Items listed in a dataset:

-=-=-=-=-

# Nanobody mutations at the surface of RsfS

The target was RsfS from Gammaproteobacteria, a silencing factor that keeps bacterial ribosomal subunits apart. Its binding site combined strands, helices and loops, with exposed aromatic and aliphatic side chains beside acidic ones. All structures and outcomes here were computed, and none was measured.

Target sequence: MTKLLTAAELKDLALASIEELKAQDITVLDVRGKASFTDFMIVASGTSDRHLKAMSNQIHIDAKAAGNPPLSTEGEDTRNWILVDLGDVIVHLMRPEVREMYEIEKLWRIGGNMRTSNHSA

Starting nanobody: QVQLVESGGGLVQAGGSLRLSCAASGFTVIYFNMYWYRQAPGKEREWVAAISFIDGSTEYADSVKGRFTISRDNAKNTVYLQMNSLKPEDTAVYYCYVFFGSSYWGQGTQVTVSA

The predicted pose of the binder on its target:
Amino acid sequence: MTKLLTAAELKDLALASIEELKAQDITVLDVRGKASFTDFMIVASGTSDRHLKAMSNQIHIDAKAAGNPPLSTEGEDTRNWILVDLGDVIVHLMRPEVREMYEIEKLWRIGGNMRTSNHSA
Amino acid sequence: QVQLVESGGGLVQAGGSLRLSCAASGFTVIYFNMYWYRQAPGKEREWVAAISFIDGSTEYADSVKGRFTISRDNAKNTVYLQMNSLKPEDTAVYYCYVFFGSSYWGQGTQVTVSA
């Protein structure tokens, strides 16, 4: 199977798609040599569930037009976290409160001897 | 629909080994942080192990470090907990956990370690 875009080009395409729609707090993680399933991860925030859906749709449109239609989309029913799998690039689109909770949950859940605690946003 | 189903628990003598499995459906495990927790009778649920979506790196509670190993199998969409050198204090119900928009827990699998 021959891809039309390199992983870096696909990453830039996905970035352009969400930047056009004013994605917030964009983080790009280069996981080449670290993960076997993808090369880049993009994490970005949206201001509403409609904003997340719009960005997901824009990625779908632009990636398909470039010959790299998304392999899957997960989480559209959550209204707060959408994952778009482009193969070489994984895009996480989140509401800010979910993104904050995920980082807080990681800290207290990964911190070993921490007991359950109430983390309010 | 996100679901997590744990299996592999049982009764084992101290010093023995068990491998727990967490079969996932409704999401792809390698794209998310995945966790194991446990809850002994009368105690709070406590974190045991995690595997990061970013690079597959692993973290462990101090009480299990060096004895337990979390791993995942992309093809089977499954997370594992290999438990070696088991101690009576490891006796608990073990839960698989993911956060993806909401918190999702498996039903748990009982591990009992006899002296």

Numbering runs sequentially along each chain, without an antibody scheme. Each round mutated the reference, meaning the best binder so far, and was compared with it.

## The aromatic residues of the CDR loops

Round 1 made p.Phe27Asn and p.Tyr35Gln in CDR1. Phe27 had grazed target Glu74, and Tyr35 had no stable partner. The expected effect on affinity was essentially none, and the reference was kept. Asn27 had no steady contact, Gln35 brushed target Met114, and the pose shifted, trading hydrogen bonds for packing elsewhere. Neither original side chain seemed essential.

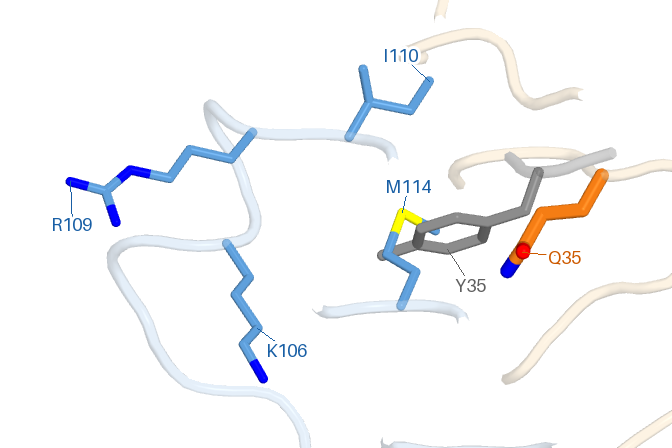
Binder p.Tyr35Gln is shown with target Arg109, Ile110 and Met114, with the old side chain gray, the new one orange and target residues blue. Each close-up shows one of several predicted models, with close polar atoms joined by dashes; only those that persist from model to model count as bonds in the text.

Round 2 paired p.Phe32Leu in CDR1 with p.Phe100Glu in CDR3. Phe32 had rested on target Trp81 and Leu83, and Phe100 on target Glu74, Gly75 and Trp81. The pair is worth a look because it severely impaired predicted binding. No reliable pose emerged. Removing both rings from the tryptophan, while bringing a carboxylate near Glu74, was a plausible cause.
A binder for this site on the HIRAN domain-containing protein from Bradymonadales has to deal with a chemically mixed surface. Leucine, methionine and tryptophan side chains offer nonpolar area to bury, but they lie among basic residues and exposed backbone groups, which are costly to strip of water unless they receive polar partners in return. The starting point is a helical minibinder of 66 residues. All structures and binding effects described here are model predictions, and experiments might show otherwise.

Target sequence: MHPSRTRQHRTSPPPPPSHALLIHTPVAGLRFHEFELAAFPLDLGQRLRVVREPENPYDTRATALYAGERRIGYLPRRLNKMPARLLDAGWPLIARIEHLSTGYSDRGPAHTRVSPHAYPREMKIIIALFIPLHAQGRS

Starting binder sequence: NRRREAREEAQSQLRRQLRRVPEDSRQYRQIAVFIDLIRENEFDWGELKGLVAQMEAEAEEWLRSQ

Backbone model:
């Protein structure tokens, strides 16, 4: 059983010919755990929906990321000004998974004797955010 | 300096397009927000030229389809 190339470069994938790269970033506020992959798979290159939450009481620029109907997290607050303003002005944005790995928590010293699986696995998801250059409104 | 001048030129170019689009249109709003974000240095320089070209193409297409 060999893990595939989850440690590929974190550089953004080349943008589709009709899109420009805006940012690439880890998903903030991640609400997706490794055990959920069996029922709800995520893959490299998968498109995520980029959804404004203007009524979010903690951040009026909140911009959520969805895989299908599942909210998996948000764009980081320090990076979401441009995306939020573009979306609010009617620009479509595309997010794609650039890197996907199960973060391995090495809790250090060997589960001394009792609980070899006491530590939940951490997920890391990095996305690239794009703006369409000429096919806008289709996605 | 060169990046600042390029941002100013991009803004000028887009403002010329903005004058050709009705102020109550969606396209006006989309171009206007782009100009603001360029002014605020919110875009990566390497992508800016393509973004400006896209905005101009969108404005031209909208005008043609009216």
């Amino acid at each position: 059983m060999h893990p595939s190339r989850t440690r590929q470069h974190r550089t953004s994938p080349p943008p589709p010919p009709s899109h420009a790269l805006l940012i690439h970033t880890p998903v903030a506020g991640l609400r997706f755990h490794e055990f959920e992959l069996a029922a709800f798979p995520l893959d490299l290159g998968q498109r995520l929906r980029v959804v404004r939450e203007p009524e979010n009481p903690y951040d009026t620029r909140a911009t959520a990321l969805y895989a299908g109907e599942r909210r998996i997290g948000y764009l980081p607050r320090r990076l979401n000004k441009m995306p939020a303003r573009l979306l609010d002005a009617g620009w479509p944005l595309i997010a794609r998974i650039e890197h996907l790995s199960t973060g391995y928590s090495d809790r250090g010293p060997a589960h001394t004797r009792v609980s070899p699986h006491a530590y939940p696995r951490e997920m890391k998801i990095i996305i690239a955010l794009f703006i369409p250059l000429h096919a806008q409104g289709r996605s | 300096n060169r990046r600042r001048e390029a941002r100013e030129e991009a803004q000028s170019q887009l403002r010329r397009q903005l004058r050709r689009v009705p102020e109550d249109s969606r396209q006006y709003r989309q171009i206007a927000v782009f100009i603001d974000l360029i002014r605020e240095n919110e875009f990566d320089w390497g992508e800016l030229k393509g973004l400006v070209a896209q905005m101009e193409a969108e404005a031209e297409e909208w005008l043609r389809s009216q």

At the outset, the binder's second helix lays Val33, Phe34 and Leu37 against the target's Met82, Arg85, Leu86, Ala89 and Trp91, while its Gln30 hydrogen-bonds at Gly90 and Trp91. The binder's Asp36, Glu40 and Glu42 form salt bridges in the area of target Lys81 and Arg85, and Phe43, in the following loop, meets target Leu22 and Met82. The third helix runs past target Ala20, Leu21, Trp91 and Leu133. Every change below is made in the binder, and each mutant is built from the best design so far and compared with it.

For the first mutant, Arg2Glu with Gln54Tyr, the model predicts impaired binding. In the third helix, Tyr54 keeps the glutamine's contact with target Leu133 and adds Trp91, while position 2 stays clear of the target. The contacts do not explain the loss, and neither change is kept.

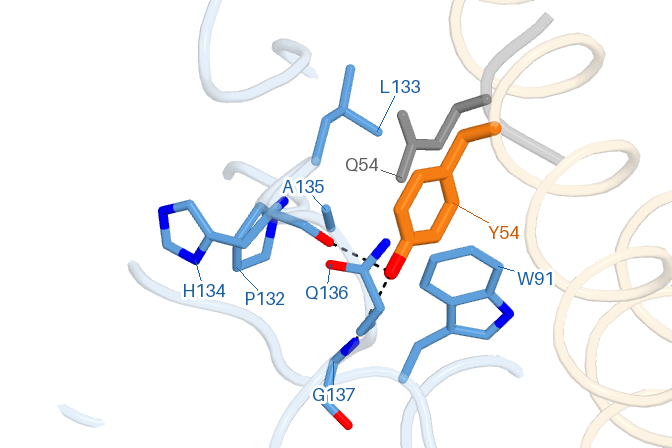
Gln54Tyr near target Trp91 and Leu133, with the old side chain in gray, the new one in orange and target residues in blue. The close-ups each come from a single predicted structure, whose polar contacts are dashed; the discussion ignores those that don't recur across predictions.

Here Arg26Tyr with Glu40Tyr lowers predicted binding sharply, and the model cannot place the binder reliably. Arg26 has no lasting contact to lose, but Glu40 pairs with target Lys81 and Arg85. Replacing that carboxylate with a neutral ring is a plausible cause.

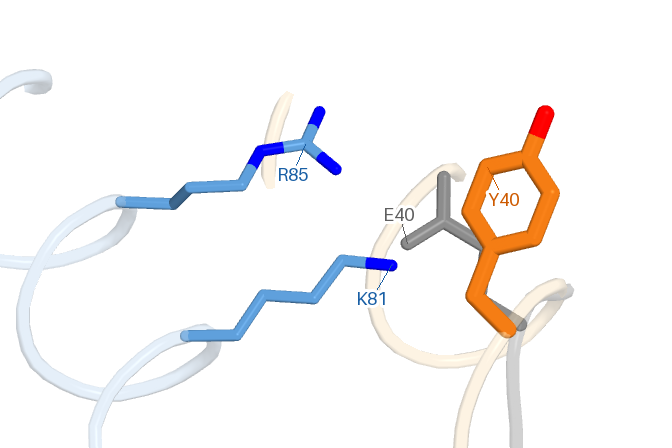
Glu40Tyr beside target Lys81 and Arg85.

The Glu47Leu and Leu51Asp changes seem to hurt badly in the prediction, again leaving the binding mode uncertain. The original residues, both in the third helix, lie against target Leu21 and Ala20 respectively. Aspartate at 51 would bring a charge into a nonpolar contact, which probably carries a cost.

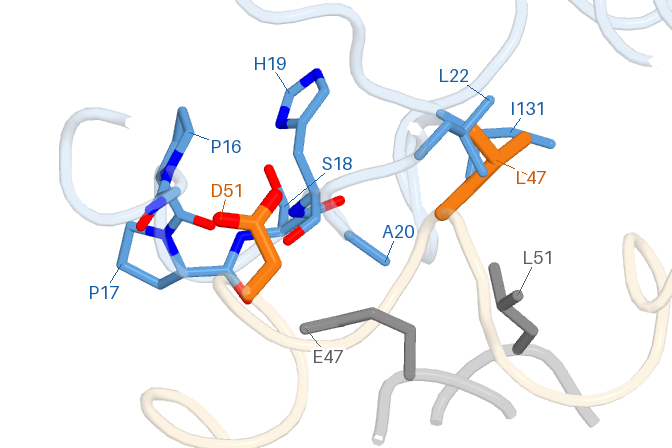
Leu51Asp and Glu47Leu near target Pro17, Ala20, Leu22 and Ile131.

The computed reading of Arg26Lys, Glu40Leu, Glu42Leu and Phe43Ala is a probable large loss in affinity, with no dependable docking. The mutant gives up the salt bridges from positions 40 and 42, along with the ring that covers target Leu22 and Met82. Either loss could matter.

-=-=-=-=-

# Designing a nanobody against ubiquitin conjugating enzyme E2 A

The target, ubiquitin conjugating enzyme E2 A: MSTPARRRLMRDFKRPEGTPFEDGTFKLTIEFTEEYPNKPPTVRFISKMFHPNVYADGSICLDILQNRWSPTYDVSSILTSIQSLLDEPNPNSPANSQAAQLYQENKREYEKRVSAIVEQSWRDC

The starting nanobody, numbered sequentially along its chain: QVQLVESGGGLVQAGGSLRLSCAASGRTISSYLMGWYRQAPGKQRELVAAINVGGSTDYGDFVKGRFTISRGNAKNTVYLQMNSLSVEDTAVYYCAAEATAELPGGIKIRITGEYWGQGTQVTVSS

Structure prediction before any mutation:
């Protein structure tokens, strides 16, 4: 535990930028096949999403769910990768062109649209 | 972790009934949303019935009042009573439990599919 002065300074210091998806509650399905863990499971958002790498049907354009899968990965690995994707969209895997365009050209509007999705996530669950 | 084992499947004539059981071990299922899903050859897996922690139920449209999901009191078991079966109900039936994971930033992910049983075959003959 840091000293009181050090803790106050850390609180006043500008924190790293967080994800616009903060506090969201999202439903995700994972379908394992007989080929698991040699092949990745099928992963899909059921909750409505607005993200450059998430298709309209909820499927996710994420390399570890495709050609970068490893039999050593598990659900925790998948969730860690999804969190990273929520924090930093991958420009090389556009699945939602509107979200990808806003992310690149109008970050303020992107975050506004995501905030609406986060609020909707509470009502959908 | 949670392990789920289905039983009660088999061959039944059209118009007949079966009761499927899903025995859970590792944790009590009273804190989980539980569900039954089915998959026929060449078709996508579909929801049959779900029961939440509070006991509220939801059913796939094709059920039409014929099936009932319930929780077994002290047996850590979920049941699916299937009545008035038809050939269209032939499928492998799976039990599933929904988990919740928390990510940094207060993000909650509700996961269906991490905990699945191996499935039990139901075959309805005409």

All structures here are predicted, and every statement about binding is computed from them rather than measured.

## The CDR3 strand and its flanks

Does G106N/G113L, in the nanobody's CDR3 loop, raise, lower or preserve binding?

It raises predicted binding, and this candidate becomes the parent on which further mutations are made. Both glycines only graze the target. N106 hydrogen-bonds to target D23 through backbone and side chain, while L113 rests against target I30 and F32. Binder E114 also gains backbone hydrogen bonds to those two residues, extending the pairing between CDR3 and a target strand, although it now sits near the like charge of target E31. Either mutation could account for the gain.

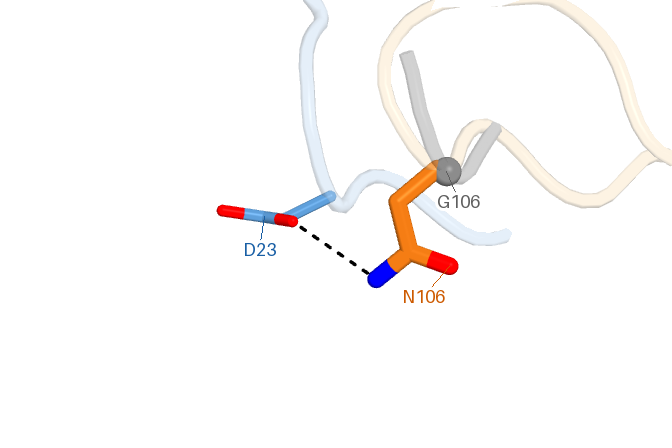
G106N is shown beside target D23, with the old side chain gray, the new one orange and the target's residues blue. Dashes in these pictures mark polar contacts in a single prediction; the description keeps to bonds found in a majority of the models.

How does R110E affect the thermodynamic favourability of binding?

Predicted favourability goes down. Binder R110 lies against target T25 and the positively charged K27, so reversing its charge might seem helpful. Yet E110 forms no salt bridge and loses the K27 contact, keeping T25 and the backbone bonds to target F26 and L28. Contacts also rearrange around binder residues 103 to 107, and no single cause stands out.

-=-=-=-=-

Every line above carrying the word "enzyme" needs to be shown.

▶ **ANSWER AREA**:
# Designing a nanobody against ubiquitin conjugating enzyme E2 A
The target, ubiquitin conjugating enzyme E2 A: MSTPARRRLMRDFKRPEGTPFEDGTFKLTIEFTEEYPNKPPTVRFISKMFHPNVYADGSICLDILQNRWSPTYDVSSILTSIQSLLDEPNPNSPANSQAAQLYQENKREYEKRVSAIVEQSWRDC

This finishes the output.